Only one stretch of the data should be retyped: the lines from the line containing "That isoleucine, target" through the line containing "Tyr63Arg with target". Keep pictures out of it.

(Items from a dataset)
+++
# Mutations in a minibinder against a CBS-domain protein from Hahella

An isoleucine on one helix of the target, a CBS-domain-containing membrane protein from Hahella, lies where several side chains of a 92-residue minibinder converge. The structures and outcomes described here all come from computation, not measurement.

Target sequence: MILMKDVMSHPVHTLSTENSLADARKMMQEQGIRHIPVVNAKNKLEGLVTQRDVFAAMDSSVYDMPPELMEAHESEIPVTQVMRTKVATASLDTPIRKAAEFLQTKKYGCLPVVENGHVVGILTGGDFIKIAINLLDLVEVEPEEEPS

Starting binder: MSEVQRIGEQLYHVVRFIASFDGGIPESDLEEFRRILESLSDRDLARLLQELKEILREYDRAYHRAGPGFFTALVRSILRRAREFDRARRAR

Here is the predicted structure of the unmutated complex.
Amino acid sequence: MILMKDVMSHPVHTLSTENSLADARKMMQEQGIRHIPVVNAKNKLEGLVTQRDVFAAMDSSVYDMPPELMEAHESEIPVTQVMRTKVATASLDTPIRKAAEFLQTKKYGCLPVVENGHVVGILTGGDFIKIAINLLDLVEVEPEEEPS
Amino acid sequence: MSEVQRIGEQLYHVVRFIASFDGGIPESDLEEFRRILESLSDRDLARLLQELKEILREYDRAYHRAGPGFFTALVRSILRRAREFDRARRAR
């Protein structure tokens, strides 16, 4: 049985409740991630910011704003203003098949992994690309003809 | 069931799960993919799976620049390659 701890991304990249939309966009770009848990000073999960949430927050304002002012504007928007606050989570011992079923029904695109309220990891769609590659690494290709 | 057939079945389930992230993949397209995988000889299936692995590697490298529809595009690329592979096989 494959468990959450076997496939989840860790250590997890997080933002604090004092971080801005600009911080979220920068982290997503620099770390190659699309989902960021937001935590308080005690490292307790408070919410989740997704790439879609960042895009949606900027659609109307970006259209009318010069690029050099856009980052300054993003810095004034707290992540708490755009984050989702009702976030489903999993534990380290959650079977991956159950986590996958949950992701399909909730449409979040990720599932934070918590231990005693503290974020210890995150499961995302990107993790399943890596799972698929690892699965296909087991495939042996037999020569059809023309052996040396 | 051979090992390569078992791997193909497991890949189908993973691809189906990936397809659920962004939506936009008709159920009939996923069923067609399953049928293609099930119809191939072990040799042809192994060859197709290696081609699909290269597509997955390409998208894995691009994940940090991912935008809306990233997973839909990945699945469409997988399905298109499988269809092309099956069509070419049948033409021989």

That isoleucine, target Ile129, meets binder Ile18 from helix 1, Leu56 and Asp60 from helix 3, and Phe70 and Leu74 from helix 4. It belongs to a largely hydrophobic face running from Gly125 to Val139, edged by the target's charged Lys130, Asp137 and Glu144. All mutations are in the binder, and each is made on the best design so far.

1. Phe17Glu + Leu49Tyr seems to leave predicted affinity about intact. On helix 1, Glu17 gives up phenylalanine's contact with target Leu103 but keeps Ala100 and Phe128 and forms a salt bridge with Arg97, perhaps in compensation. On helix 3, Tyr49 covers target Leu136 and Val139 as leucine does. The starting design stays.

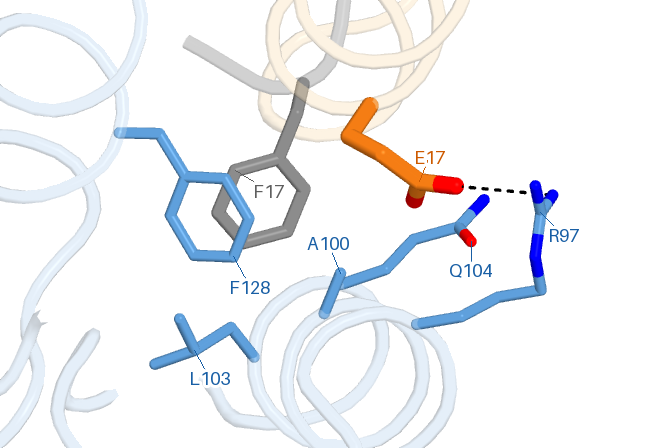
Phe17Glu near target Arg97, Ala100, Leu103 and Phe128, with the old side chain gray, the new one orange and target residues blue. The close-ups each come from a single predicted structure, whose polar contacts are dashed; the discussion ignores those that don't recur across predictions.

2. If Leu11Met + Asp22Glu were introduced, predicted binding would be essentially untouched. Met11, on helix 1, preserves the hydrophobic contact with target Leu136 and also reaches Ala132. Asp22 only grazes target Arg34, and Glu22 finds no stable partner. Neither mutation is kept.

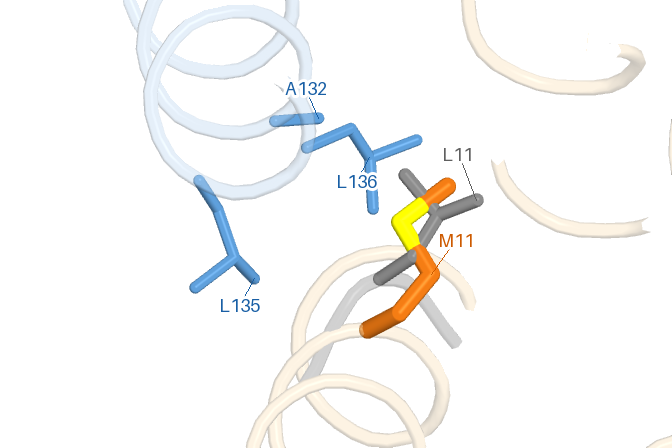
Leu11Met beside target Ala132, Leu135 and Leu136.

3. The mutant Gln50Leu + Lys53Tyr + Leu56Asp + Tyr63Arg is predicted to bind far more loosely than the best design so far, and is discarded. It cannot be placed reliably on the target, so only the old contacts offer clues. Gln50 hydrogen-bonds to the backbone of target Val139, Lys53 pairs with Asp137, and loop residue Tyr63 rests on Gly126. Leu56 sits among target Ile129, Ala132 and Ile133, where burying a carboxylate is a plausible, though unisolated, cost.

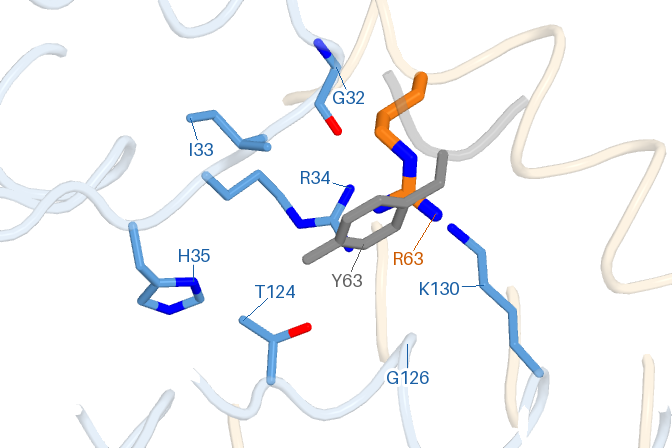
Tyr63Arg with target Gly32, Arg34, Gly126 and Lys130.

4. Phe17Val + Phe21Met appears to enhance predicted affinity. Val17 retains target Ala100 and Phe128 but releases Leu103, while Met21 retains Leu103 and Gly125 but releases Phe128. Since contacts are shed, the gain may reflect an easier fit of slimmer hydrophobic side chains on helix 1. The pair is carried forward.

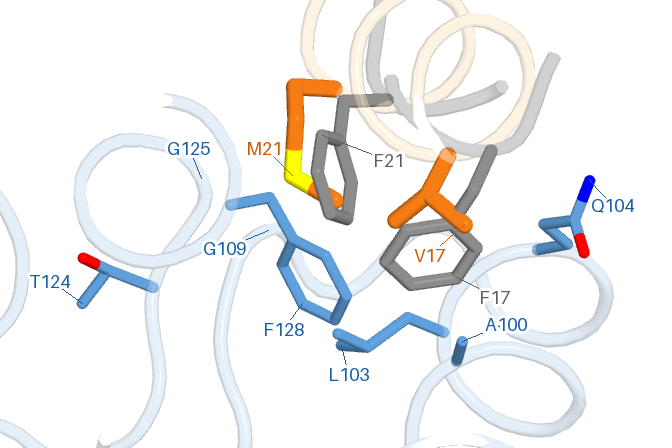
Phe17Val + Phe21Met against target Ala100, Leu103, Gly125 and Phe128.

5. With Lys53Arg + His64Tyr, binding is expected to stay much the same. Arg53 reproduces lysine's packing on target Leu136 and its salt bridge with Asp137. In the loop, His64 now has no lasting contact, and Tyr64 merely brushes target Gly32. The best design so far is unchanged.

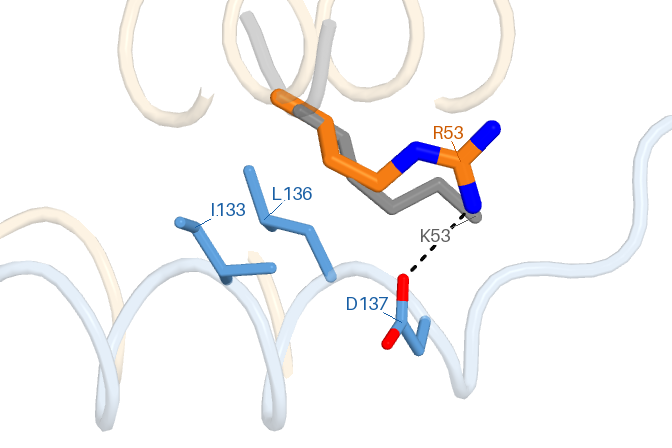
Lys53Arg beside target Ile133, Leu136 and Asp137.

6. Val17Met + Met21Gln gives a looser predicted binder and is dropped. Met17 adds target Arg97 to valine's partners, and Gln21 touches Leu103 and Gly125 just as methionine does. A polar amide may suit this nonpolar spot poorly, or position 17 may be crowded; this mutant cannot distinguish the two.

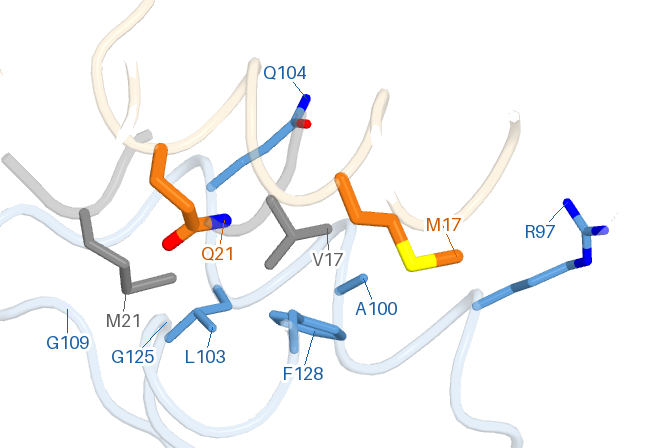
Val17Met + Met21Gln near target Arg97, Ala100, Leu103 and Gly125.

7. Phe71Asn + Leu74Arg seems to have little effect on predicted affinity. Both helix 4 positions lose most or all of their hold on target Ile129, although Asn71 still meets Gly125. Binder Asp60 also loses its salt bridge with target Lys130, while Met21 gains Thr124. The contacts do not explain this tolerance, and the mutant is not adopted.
+++
### WRITTEN REPLY:
That isoleucine, target Ile129, meets binder Ile18 from helix 1, Leu56 and Asp60 from helix 3, and Phe70 and Leu74 from helix 4. It belongs to a largely hydrophobic face running from Gly125 to Val139, edged by the target's charged Lys130, Asp137 and Glu144. All mutations are in the binder, and each is made on the best design so far.

1. Phe17Glu + Leu49Tyr seems to leave predicted affinity about intact. On helix 1, Glu17 gives up phenylalanine's contact with target Leu103 but keeps Ala100 and Phe128 and forms a salt bridge with Arg97, perhaps in compensation. On helix 3, Tyr49 covers target Leu136 and Val139 as leucine does. The starting design stays.

Phe17Glu near target Arg97, Ala100, Leu103 and Phe128, with the old side chain gray, the new one orange and target residues blue. The close-ups each come from a single predicted structure, whose polar contacts are dashed; the discussion ignores those that don't recur across predictions.

2. If Leu11Met + Asp22Glu were introduced, predicted binding would be essentially untouched. Met11, on helix 1, preserves the hydrophobic contact with target Leu136 and also reaches Ala132. Asp22 only grazes target Arg34, and Glu22 finds no stable partner. Neither mutation is kept.

Leu11Met beside target Ala132, Leu135 and Leu136.

3. The mutant Gln50Leu + Lys53Tyr + Leu56Asp + Tyr63Arg is predicted to bind far more loosely than the best design so far, and is discarded. It cannot be placed reliably on the target, so only the old contacts offer clues. Gln50 hydrogen-bonds to the backbone of target Val139, Lys53 pairs with Asp137, and loop residue Tyr63 rests on Gly126. Leu56 sits among target Ile129, Ala132 and Ile133, where burying a carboxylate is a plausible, though unisolated, cost.

Tyr63Arg with target Gly32, Arg34, Gly126 and Lys130.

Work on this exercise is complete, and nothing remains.